Surely, Gaddafi is no saint. He is erratic, eccentric and dictatorial. Though there are few reports of Gaddafi killing political opponents on a mass scale. In that sense, Gaddafi was no Saddam Hussein.
Libya's contraction of the 'Tunisian Flu' may have changed such calculations. It seemed that Gaddafi is prepared to use state military force to counter, well, anti-state military force. During the course of Gaddafi's efforts to keep his Great Revolution intact he would certainly have killed many of his compatriots.
Nevertheless, there is a fine distinction between Libya and Egypt or Tunisia.
In Egypt or Tunisia, anti-regime demonstrators did not have widespread access to weapons. Nor did Tunisian or Egyptian state institutions crumble along tribal or geographical lines. The military and civilian bureaucracy remains intact in both nations. Consequently, 'post revolutionary' reconstruction in both states is progressing in a stable manner.
On the contrary, Libya has fractured along traditional tribal lines with tribes from eastern Libya forming the brunt of the anti-Gaddafi coalition. Gaddafi's governing organs of state have all but disappeared in most of eastern Libya, including the rebel 'capital' of Benghazi.

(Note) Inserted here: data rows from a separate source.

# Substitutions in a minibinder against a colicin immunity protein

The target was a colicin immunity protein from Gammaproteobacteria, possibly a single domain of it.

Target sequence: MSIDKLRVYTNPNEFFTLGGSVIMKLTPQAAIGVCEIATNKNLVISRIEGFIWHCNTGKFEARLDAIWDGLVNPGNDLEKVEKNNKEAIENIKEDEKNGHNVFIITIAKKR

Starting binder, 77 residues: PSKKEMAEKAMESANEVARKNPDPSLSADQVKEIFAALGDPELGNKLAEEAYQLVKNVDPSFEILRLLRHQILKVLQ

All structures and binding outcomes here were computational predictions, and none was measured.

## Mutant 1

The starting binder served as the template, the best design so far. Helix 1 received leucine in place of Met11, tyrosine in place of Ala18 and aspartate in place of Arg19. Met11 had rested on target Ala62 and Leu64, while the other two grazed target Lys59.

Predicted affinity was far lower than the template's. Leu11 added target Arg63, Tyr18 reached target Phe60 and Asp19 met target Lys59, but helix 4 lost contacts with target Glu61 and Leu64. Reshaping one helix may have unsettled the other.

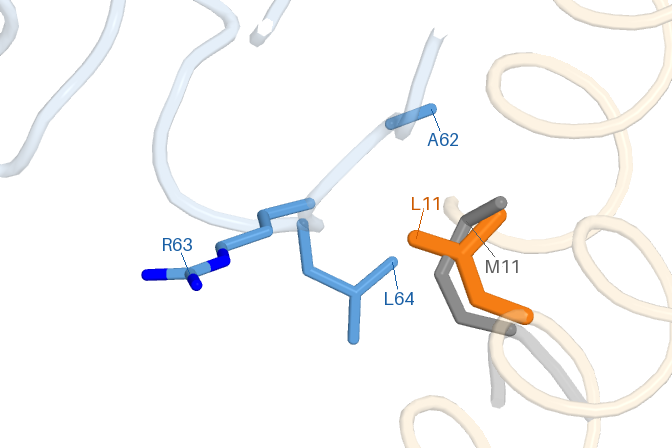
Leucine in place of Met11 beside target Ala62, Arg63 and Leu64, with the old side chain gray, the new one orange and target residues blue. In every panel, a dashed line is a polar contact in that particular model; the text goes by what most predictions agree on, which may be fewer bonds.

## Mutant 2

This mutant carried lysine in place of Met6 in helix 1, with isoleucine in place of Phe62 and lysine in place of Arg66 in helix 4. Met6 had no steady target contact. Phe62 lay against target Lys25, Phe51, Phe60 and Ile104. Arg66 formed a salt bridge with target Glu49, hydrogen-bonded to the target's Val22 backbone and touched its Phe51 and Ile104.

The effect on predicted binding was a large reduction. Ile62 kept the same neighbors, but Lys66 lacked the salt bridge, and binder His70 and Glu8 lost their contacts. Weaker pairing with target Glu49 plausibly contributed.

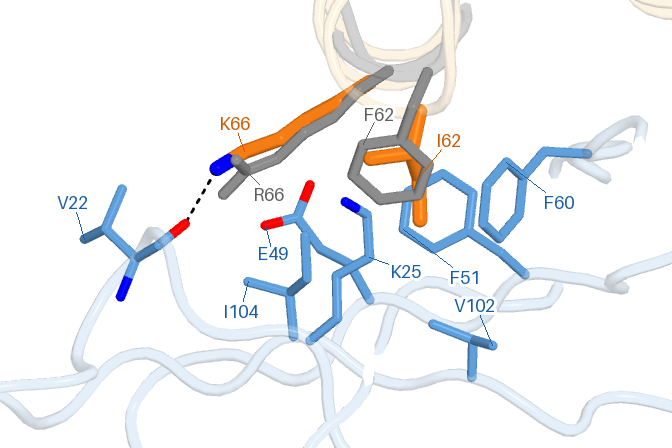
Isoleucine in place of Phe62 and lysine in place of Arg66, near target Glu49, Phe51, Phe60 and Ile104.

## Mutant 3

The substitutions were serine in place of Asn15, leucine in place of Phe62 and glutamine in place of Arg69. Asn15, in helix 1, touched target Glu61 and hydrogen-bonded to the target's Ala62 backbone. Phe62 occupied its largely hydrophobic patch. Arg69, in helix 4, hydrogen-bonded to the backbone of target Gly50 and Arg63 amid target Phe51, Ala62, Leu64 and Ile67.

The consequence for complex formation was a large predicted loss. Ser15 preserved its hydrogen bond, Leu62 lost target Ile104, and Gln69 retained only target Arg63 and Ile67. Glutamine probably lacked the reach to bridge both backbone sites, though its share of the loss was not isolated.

It's hard to govern in the face of gunfights and aerial bombardments for control of cities and towns.
Undoubtedly, the world's 'powers that be' did not have an easy choice for Libya: sit back and watch Gaddafi slowly exterminate anti-Gaddafi military forces or intervene and become an active participant in a Libyan civil war. The decision might have been easier if the world knew more about the Libyan rebels and their ability to form a credible government in a post-Gaddafi scenario. 
Arguably, the Islamic world's first written national Constitution, the Ottoman document of 1895 promulgated under Sultan Abdul Hamid
Unfortunately, Libya's best case scenario might be a slide towards post-Saddam, Iraq style anarchy.
Surely, Libya can recover from post-Gaddafi anarchy in the course of several years given the country's small population base and vast oil wealth. However, as the Iraq experience demonstrates, once political cleavages appear they are hard to suppress; especially when ordinary citizens have easy access to weaponry.
The Islamic world's painful transition from backward, religious obscurantist peoples to citizens of modern, nation states continues. Gaddafi's Libya provides another example of the fragility of countries without an explicit political contract between the state and its citizens, even when excessive wealth acts as temporary glue between rulers and ruled.